Adding fuel to the fire, whispers of an unfair advantage have swirled around India’s extended stay in Dubai, a controversy they must silence with performance, not words. They can take solace in their spin quartet, a formidable force that has already demonstrated its mastery over these slow, sluggish surfaces.
 
And so, India is likely to persist with their battle-hardened combination of four spinners and two pacers—an arsenal designed for control, deception, and devastation.
 
The spin web
 
Varun Chakravarthy and Kuldeep Yadav—the right-hand and left-hand illusionists—have weaved webs of mystery, confounding the best with their sorcery. But it is the duo of Ravindra Jadeja and Axar Patel who have played the role of silent assassins, suffocating batters with relentless precision, forcing them into submission.
 
Should the final be contested on the same pitch that hosted the India-Pakistan clash, then the Kiwis could well find themselves ensnared in this four-pronged trap. Their salvation lies in the hands of two men—Kane Williamson, the eternal anchor, and Rachin Ravindra, the rising star. These two, adept against spin, must hold the line.
 
But the Kiwis have their own weapons.

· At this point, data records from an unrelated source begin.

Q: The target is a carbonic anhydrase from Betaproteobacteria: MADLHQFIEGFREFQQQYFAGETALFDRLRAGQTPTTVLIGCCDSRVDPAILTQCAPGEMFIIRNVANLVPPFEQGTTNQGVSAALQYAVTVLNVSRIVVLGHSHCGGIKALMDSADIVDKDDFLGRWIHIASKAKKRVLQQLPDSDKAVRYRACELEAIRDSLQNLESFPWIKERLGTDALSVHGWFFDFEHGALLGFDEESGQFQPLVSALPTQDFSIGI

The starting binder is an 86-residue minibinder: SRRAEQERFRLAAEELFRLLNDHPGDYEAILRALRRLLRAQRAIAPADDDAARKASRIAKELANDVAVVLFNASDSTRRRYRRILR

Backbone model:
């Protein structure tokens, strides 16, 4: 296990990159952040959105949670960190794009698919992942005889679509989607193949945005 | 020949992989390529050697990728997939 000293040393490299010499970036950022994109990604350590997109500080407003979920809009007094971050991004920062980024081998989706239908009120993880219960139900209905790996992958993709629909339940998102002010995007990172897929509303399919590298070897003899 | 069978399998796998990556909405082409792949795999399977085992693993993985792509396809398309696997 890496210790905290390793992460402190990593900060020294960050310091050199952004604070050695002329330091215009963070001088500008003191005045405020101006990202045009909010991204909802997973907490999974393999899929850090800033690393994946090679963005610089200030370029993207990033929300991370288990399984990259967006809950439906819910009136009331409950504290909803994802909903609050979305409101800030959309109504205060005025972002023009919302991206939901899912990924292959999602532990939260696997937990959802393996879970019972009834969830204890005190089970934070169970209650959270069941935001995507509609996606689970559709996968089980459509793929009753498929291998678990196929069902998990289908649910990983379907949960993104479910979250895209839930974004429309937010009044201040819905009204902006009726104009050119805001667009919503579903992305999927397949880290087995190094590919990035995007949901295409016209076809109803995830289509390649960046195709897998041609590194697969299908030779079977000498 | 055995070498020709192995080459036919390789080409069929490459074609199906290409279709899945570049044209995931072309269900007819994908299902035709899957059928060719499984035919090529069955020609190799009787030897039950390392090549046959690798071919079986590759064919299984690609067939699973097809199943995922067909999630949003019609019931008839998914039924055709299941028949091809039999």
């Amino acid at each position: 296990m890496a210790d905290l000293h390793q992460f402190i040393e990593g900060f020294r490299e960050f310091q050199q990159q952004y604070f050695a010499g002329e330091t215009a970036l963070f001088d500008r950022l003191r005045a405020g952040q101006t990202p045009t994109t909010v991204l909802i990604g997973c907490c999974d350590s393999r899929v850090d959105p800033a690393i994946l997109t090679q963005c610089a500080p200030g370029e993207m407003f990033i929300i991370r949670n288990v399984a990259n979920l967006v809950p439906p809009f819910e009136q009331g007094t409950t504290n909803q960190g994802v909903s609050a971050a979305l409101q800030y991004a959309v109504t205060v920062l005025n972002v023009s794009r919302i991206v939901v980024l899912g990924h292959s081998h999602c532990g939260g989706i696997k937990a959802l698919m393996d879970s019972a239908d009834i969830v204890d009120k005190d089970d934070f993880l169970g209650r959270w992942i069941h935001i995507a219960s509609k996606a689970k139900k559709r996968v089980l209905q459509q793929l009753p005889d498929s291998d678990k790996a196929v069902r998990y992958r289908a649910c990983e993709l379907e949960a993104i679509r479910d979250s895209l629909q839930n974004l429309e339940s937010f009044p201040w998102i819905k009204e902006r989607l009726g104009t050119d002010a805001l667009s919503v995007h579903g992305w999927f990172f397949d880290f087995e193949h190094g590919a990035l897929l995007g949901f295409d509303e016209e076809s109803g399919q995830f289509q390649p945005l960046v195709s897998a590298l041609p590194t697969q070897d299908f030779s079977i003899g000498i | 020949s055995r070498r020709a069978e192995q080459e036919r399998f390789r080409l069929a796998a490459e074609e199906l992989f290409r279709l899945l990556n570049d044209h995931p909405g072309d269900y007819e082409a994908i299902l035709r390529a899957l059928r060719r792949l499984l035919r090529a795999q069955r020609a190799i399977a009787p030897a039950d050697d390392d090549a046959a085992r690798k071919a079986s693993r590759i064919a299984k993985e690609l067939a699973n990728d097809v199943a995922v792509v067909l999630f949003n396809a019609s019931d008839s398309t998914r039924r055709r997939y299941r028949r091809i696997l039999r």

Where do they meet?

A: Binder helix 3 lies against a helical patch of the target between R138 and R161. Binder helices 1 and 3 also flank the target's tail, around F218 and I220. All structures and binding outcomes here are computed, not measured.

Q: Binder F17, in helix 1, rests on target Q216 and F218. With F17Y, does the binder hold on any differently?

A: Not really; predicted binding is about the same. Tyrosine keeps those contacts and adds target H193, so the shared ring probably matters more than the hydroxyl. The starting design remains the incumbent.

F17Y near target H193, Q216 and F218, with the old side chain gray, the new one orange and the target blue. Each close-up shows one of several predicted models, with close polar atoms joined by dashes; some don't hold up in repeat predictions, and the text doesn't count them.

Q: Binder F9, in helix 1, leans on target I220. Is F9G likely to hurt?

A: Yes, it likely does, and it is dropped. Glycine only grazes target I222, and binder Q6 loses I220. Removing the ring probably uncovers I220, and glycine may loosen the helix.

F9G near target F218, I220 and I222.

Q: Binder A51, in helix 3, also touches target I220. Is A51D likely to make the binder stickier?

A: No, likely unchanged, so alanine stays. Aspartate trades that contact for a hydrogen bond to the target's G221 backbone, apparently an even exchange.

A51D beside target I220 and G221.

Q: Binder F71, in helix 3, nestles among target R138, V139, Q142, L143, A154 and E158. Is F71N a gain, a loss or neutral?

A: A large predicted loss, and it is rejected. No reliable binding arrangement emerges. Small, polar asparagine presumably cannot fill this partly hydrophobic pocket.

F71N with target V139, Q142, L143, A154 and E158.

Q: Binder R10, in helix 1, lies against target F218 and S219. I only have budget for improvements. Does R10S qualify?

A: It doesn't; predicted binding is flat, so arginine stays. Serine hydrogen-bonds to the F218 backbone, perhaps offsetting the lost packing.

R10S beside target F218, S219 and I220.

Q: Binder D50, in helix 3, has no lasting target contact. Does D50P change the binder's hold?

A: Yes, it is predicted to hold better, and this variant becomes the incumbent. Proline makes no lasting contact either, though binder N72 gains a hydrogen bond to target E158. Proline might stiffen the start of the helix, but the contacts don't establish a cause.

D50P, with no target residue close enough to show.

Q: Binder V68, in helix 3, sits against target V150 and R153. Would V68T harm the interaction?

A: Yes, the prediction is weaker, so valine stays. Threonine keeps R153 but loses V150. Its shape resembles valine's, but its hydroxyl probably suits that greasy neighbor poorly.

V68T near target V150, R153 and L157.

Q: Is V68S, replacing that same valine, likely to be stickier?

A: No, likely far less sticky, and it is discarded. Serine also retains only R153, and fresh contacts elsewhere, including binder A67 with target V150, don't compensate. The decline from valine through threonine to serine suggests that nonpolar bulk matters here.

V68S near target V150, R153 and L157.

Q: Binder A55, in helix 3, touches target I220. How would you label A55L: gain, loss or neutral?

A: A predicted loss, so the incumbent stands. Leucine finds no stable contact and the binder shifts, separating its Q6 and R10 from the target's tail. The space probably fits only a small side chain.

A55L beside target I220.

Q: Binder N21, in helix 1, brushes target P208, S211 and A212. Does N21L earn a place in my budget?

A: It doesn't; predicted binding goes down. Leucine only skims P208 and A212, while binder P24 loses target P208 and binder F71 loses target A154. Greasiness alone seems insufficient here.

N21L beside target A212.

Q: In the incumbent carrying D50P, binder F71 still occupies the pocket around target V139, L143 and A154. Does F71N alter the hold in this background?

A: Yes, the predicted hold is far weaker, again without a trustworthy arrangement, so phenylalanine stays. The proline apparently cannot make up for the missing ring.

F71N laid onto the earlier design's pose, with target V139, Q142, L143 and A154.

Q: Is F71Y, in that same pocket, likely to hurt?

Captain Mitchell Santner, Michael Bracewell, Glenn Phillips, and Ravindra form a potent spin battery, capable of engineering a collapse. They have done it before—in Tests last year, in white-ball skirmishes. Can they script another chapter of destruction?
 
History suggests they can. A flashback to 2000—the Knockouts tournament in Kenya—reminds us that New Zealand's lone ICC ODI title came at India’s expense. A 25-year-old ghost looms large.
 
The last stand of the titans
 
While the veterans may carry the weight of history, India cannot afford to rely solely on Rohit and Kohli. The next generation must rise.
 
Shubman Gill, Shreyas Iyer, KL Rahul, and Hardik Pandya—their time has come. Gill and Iyer have had their moments, fleeting glimpses of brilliance. Rahul and Pandya have provided crucial late-order fireworks. But now, on the grandest stage, they must unify their efforts into one final, defining act. 
 
The stage is set. The stakes could not be higher. The time for second chances is over.
 
For India, for Rohit and Kohli, for an era—this is the final stand. The last battle. The moment of reckoning.
 
Fairytales belong to these lands. But will this one be written in blue?
 
Squads of India and New Zealand:
 
India: Rohit Sharma (c), Shubman Gill, Virat Kohli, Shreyas Iyer, KL Rahul, Rishabh Pant, Hardik Pandya, Axar Patel, Washington Sundar, Kuldeep Yadav, Harshit Rana, Mohd. Shami, Arshdeep Singh, Ravindra Jadeja, Varun Chakravarthy.
 
New Zealand: Mitchell Santner (c), Michael Bracewell, Mark Chapman, Devon Conway, Lockie Ferguson, Matt Henry, Tom Latham, Daryl Mitchell, Will O'Rourke, Glenn Phillips, Rachin Ravindra, Nathan Smith, Kane Williamson, Will Young, Jacob Duffy.